*What you are asked to do*
Return each line of the entries that holds the string "antibody".

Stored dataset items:
------------------------------------------------------------------------

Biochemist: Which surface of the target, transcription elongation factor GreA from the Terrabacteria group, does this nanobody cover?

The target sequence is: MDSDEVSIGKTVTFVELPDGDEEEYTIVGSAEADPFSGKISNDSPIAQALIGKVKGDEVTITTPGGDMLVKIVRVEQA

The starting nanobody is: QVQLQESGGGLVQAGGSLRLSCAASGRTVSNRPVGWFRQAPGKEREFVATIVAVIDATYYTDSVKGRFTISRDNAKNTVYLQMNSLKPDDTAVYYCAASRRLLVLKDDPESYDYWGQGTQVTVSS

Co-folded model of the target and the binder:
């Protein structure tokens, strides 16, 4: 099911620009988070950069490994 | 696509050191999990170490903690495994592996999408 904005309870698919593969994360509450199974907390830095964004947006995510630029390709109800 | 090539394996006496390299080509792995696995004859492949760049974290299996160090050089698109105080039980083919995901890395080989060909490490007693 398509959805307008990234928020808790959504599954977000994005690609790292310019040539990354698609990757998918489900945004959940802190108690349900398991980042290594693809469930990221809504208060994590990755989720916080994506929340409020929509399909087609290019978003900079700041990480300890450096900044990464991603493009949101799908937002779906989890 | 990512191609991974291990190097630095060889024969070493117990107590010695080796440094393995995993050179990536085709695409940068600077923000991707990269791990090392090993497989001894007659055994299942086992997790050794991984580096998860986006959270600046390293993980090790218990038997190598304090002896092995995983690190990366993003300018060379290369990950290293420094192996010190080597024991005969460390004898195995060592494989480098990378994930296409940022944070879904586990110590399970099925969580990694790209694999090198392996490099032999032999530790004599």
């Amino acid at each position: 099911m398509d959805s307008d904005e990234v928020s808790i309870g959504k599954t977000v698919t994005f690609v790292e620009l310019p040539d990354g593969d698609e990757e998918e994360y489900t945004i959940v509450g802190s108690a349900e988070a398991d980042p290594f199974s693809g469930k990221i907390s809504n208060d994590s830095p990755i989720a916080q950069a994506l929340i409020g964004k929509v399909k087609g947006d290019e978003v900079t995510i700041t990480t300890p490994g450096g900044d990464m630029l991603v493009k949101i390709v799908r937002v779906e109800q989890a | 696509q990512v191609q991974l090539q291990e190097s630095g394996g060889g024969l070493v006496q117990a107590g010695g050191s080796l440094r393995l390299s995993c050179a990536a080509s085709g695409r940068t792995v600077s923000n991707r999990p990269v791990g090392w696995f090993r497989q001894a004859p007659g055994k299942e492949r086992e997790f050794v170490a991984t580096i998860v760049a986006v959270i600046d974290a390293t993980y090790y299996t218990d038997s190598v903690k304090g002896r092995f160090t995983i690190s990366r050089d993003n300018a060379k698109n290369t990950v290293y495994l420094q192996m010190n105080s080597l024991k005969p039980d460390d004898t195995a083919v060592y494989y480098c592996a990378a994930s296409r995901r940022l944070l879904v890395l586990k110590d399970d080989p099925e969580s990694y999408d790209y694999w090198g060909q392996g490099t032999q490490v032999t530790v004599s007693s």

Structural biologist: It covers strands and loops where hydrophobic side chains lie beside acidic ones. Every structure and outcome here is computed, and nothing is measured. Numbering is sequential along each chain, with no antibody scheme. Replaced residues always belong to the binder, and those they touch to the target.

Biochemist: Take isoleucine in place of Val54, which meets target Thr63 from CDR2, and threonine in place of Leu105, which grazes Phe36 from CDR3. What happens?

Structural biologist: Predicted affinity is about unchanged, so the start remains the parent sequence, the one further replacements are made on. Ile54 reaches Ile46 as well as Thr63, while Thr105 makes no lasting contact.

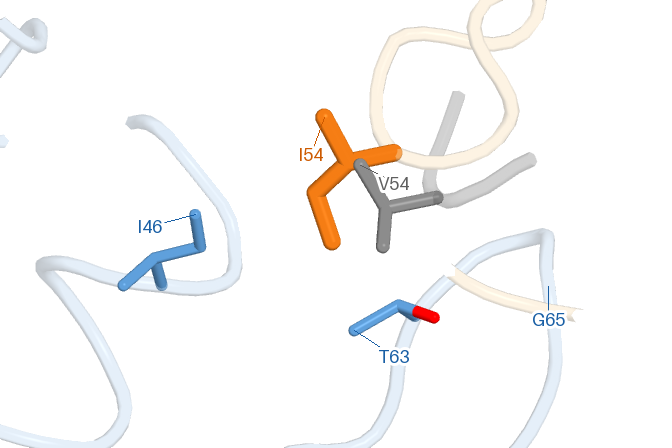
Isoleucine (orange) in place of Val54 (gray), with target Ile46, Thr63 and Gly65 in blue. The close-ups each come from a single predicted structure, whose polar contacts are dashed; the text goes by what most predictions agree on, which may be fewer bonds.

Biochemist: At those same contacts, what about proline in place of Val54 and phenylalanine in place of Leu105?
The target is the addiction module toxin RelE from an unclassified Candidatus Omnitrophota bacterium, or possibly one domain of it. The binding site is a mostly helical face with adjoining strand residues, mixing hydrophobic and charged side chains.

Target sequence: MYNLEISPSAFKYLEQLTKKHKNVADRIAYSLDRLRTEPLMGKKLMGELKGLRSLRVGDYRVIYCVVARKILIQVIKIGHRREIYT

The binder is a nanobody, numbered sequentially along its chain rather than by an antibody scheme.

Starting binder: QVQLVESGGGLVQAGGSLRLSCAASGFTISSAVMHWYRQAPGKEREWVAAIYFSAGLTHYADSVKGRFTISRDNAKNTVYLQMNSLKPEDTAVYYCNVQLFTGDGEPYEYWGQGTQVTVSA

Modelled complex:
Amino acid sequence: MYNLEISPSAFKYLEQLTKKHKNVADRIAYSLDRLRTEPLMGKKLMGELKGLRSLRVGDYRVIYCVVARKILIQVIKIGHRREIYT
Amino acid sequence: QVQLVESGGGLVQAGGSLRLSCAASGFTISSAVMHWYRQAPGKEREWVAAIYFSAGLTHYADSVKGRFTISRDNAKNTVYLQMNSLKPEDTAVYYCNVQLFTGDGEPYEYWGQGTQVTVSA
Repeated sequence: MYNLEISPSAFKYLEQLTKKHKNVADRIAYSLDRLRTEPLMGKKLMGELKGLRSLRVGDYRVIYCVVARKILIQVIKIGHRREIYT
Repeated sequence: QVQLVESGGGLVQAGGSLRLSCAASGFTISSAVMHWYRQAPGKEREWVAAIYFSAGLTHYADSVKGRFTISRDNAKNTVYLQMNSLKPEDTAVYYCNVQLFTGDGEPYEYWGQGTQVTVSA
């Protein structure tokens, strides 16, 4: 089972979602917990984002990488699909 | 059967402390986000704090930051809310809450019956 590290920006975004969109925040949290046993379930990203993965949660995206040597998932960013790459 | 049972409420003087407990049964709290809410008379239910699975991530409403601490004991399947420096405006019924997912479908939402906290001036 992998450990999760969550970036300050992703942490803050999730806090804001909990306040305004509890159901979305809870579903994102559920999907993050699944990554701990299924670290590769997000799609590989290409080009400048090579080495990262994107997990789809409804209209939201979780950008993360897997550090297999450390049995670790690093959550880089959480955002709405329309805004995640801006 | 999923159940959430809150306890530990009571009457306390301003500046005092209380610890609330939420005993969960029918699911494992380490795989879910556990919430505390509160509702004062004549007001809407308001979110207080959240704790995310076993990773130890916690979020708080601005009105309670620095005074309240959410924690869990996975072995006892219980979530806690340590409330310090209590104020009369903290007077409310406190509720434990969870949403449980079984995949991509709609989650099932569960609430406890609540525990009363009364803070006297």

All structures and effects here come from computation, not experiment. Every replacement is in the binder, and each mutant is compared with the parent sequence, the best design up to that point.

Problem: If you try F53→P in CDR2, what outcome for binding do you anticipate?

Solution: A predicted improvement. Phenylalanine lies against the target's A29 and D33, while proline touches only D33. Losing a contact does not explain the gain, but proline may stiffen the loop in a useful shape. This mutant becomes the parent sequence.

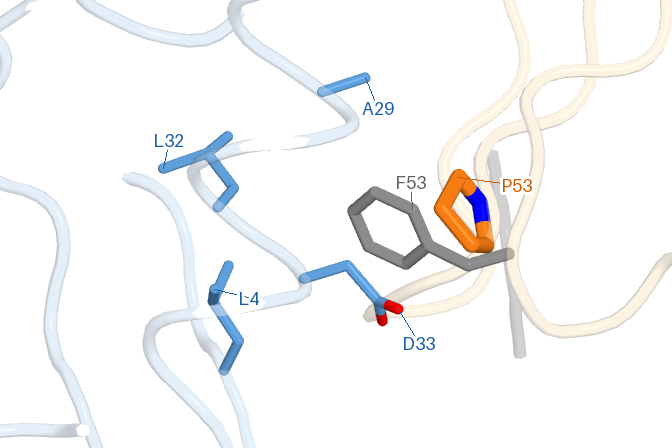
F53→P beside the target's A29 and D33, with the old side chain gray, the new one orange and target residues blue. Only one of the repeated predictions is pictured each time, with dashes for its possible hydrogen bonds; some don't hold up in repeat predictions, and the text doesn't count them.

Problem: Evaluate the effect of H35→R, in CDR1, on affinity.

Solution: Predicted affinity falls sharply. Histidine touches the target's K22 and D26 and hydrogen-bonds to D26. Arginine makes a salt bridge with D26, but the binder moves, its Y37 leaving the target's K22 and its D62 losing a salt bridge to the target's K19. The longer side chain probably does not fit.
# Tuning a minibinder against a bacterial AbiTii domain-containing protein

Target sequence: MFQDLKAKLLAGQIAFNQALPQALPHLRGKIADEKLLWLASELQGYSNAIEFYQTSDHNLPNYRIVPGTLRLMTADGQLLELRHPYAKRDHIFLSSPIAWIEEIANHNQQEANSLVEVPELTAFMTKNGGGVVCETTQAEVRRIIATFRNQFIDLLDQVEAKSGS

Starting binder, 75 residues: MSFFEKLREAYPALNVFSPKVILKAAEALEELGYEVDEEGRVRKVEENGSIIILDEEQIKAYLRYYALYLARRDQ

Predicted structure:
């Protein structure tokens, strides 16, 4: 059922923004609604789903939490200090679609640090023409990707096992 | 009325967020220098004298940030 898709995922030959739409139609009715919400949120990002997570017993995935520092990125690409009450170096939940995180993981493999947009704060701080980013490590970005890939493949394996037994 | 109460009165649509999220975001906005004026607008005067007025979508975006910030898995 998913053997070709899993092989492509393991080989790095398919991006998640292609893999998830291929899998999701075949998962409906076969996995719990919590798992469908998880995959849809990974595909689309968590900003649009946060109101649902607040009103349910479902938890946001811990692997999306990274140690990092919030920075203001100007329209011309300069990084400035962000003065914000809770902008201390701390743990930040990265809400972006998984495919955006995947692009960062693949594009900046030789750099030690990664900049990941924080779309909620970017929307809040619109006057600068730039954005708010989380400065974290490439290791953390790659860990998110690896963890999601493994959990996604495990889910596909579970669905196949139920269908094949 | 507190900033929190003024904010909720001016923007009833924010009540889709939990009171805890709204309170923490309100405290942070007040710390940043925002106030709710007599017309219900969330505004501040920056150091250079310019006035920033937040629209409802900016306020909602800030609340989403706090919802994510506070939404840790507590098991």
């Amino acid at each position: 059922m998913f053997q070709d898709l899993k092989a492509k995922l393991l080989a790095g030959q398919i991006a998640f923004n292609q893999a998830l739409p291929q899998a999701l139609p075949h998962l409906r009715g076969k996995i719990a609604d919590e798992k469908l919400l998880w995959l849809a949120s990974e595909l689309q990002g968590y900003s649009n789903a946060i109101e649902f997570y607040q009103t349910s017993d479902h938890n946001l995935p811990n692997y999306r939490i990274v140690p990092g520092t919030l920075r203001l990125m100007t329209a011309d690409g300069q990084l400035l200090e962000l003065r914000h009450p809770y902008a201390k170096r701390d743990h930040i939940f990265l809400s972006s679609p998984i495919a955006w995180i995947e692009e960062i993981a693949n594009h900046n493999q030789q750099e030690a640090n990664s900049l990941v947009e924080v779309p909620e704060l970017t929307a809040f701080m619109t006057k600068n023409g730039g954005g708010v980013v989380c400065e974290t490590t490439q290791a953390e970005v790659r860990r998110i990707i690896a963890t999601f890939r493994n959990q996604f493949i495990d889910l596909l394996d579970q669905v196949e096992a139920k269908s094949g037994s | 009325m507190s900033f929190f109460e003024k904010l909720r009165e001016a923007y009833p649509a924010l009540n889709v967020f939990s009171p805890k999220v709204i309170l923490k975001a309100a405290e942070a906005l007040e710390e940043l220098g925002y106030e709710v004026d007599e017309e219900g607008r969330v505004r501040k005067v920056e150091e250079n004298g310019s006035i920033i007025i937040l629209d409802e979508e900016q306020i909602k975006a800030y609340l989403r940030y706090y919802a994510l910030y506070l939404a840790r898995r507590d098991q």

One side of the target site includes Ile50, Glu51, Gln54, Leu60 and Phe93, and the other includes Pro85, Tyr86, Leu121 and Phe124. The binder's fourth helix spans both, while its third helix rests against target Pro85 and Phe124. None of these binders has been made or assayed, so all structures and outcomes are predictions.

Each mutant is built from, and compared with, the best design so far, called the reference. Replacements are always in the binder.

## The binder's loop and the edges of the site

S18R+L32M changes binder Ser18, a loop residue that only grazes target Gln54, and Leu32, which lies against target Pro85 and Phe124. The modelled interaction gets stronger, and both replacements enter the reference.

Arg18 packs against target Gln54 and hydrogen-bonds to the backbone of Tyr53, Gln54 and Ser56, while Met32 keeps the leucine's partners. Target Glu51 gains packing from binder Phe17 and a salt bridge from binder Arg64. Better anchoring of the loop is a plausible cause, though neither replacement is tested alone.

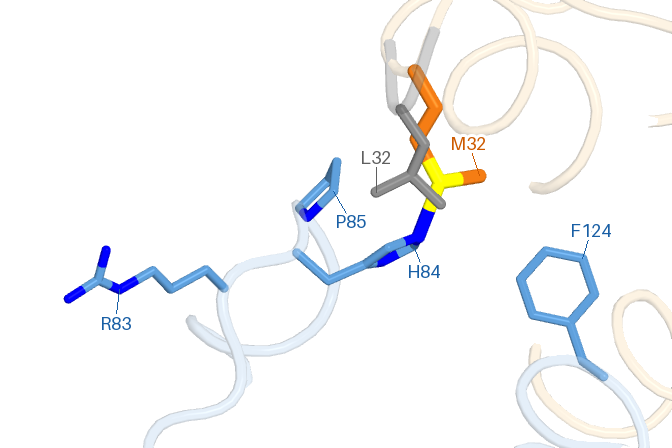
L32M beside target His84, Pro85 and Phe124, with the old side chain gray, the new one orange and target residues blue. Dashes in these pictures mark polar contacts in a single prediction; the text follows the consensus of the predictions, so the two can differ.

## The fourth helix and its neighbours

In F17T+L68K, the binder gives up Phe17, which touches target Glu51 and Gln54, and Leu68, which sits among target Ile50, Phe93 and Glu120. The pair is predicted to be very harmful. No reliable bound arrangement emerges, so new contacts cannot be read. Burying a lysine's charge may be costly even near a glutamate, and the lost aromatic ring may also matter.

------------------------------------------------------------------------

*Result*
Structural biologist: It covers strands and loops where hydrophobic side chains lie beside acidic ones. Every structure and outcome here is computed, and nothing is measured. Numbering is sequential along each chain, with no antibody scheme. Replaced residues always belong to the binder, and those they touch to the target.
The binder is a nanobody, numbered sequentially along its chain rather than by an antibody scheme.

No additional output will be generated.